Ведь еще так недавно, почти вчера, думалось, верилось, чаялось совсем по-другому. А теперь…

Действительное жестоко, не на жизнь, а на смерть боролось с тем, что составляло прошлые представления. «Древо» роняло и роняло листья, и я перестал слушать сводки. Сдав, как горькую повинность, очередной экзамен или отсидев на длинной и казавшейся уже кощунственно ненужной консультации, я торопился в центр города, на его главные улицы, по которым то и дело строем проходили красноармейцы. Колонна за колонной — красиво, впечатляюще, чеканно — шли люди в гимнастерках и пилотках. Часто с винтовками, к которым были примкнуты штыки и, тогда весь колышущийся в движении строй был как бы прикрыт сверху роем сверкающих вспышек…

А то колонны шли без оружия, и я почему-то отчетливее всего другого видел взлетающие и опускающиеся руки красноармейцев.

Вверх-вниз… Вверх-вниз…

И — шуршаще гулкие шаги по асфальту.

Внушительная размеренность ритма, казавшаяся мне неостановимой.

В ней я черпал надежду.

Она манила меня, звала за собой, и в день, когда был сдан последний экзамен, я отправился в военкомат.

По пути, вспомнив, что там, наверное, потребуется письменное заявление, я на ходу выпрыгнул из трамвая и побежал в почтовое отделение. Там, не садясь, у конторки, написал несколько строк (много раньше обдуманные и выношенные слова) и через несколько минут, зажав эту бумажную полушку в руке, входил с нею в военкоматскую дверь.

Узкие коридоры военкомата глухо гудели, на лицах мужчин, явившихся сюда с повестками, так явственно уживалось разное: и суровость, и нежность, и беспокойство… Женщины, пришедшие проводить мужчин, всхлипывали, иные плакали навзрыд. А те, которым невмочь были уже ни всхлипы, ни рыдания, просто смотрели и смотрели заплаканными глазами в лица, прямо в лица мобилизованных — и было в этих взглядах муки, мне чудилось, больше, чем в самом горестном плаче.

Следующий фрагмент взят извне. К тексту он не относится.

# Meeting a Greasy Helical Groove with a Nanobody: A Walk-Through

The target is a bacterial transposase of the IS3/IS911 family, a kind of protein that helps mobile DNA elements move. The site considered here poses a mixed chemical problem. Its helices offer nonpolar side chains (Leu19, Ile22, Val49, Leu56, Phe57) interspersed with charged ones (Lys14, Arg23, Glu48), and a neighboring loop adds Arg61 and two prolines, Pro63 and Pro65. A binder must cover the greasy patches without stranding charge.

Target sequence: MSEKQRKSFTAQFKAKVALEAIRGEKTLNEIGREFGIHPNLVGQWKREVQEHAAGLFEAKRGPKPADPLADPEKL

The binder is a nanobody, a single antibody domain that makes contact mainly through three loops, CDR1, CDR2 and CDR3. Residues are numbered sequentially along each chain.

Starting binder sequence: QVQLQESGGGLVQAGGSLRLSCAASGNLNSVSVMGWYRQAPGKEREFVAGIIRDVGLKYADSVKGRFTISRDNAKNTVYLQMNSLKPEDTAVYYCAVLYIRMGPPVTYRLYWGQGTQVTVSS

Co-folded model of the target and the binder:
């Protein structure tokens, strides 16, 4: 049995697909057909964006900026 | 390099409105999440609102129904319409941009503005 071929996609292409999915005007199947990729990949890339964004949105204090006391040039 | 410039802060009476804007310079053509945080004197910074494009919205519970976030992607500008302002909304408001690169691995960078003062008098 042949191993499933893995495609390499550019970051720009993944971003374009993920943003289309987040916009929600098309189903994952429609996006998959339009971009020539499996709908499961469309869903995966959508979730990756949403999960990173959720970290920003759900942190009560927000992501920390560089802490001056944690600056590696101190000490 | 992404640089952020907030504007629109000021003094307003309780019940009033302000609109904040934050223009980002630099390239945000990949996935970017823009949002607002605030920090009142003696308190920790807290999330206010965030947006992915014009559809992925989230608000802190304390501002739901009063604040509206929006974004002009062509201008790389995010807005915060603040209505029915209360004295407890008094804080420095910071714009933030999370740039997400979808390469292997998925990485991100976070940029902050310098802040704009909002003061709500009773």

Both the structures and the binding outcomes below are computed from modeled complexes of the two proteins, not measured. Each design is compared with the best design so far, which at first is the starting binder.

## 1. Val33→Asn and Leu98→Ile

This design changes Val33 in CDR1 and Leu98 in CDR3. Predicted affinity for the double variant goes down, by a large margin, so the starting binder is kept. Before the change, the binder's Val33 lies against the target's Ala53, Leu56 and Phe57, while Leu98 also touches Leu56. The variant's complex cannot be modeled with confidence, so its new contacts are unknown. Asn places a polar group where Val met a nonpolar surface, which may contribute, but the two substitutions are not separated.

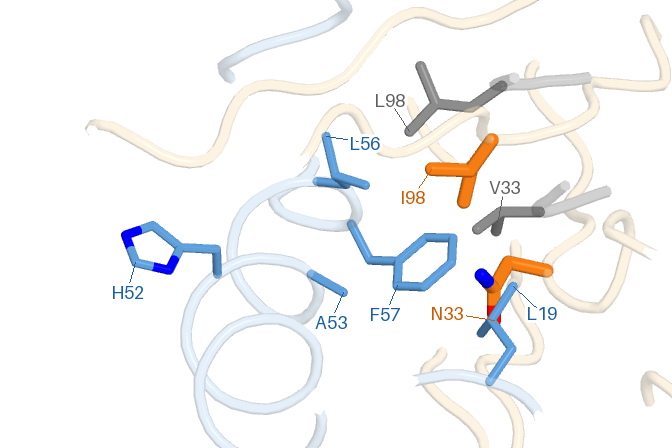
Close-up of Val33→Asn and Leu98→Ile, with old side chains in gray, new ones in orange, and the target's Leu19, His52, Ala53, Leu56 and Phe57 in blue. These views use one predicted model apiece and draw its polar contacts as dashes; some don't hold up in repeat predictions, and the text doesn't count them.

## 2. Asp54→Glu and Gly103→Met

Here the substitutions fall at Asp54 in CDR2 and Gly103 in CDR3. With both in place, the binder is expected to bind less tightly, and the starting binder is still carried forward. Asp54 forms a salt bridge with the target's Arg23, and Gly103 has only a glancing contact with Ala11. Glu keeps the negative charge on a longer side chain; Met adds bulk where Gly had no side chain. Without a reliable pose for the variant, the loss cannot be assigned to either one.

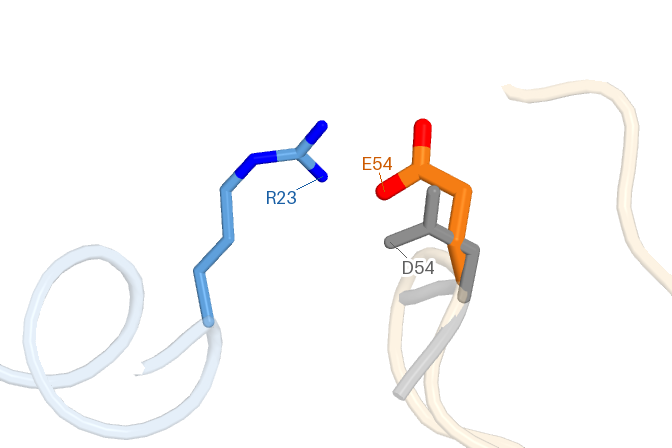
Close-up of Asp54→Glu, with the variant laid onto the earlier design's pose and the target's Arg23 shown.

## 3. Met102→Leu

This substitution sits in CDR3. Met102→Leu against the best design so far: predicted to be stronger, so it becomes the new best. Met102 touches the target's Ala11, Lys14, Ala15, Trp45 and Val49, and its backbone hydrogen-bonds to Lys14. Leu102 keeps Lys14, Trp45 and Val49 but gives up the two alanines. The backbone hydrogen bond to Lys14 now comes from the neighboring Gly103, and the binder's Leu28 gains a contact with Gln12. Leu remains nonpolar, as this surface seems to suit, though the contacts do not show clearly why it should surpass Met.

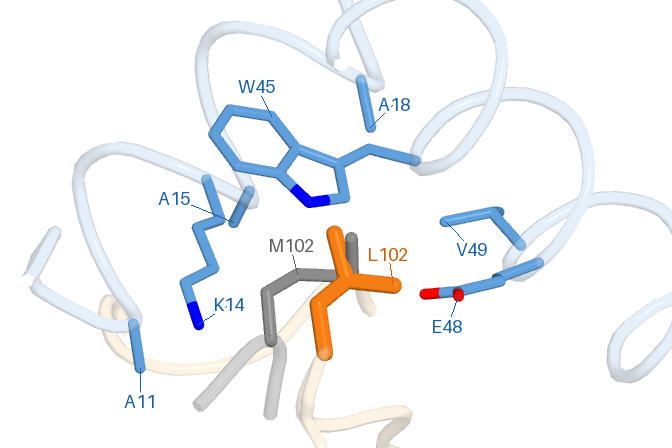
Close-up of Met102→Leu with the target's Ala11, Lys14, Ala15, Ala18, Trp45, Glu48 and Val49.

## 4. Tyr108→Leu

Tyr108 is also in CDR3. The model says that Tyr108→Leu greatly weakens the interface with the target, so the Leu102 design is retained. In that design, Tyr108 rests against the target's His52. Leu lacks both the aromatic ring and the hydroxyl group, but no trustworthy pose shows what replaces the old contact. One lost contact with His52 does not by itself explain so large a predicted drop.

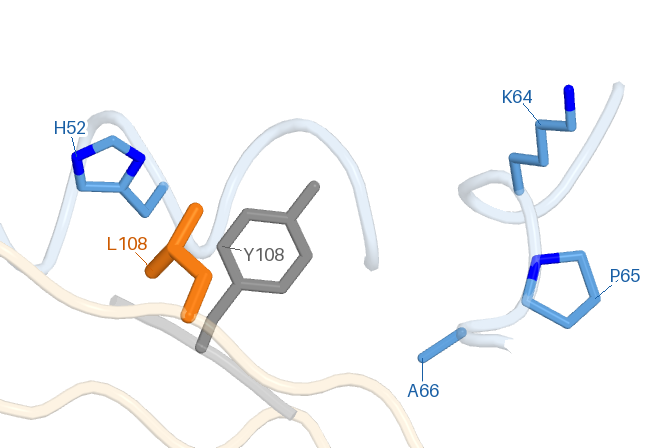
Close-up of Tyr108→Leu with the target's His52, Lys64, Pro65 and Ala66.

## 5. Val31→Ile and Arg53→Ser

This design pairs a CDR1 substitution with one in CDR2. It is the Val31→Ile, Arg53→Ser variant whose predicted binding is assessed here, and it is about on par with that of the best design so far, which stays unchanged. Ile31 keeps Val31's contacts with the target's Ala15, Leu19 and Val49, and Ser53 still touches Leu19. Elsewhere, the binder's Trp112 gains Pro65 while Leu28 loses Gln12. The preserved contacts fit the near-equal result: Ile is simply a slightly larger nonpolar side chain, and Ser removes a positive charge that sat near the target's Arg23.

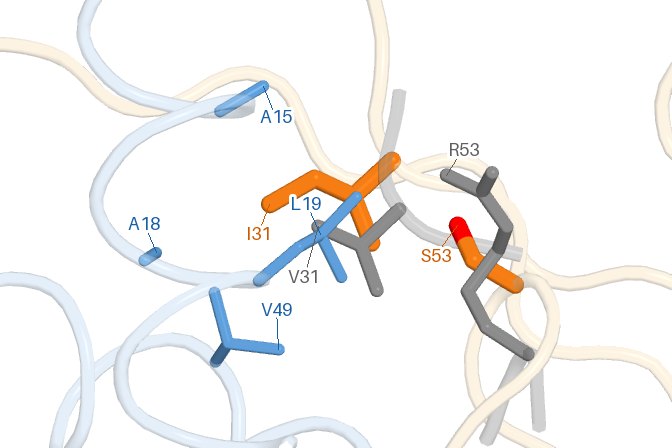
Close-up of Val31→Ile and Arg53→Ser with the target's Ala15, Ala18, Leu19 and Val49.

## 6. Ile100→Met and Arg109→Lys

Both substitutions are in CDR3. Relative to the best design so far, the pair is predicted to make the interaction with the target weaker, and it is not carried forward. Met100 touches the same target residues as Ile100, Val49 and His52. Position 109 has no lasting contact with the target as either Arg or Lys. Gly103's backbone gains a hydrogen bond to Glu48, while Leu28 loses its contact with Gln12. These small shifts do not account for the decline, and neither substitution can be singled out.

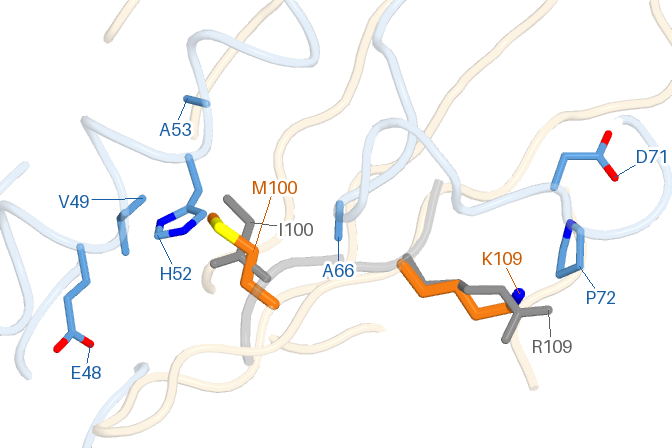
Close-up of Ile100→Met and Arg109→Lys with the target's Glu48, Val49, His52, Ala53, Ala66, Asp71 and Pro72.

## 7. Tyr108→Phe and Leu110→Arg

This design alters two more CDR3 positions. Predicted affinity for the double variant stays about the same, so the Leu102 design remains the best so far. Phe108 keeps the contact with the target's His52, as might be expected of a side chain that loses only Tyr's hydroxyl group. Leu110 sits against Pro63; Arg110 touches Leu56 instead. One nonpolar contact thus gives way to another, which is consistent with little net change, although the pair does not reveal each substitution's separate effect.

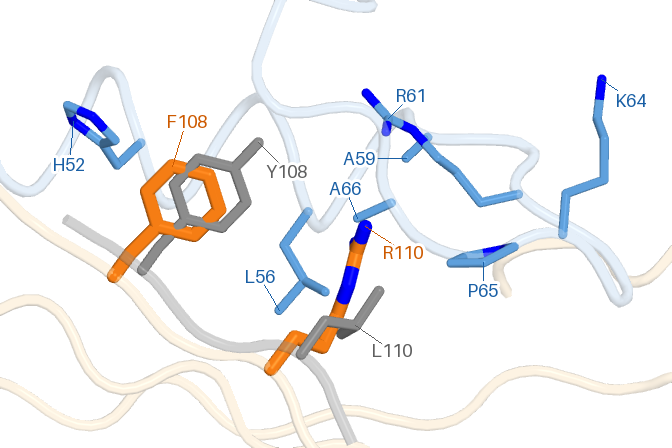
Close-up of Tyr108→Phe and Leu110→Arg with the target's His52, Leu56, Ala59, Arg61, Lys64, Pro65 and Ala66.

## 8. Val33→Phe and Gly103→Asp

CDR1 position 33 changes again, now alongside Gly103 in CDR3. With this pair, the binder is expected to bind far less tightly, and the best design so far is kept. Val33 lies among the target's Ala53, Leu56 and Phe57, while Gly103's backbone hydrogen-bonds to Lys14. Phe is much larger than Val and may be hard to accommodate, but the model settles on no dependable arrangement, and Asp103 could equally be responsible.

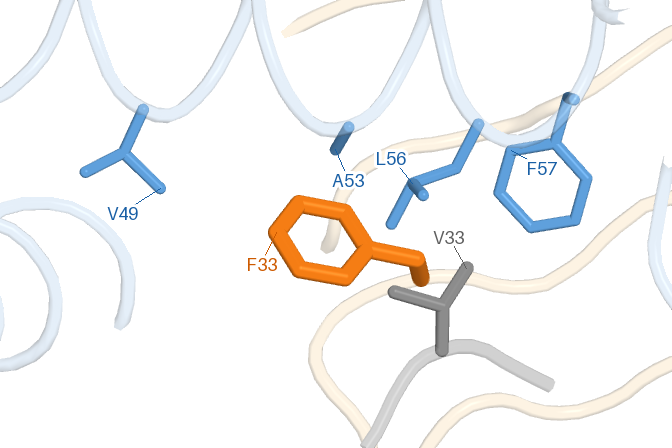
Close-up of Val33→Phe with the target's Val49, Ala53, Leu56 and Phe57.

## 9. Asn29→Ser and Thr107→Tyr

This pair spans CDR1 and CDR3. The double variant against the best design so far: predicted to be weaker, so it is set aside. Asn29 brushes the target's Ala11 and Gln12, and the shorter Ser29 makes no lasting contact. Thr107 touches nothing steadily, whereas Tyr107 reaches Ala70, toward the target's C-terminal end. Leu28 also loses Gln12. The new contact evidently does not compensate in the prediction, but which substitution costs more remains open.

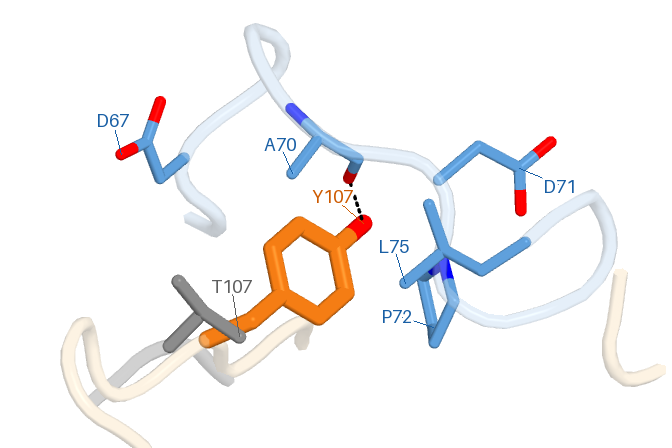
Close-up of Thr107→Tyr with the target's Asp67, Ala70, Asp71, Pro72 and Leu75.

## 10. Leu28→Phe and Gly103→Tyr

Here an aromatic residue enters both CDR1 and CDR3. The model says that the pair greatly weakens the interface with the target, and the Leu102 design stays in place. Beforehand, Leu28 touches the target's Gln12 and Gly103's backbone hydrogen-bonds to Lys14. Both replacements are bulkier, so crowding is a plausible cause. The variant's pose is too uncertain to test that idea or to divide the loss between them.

У первого же, от входа, поворота коридора, по которому я протискивался в глубь помещения, как раз навстречу мне распахнулась дверь, и в ней показался военный. Я бросился к нему, протягивая заявление. Он глянул в бумагу, затем на меня, глубоко, утомленно и досадливо вздохнул, покачал головой, спросил:

— Ты знаешь, какой ты по счету?..

Тут его окликнули: «Товарищ капитан!..», он поднял, голову, отозвался: «Иду» — и снова ко мне:

— Не знаешь? С ума с вами сойдешь. — И неожиданно для меня почти выкрикнул: — Молод ты еще! Молод! Понял? Придет время — позовем. Ясно?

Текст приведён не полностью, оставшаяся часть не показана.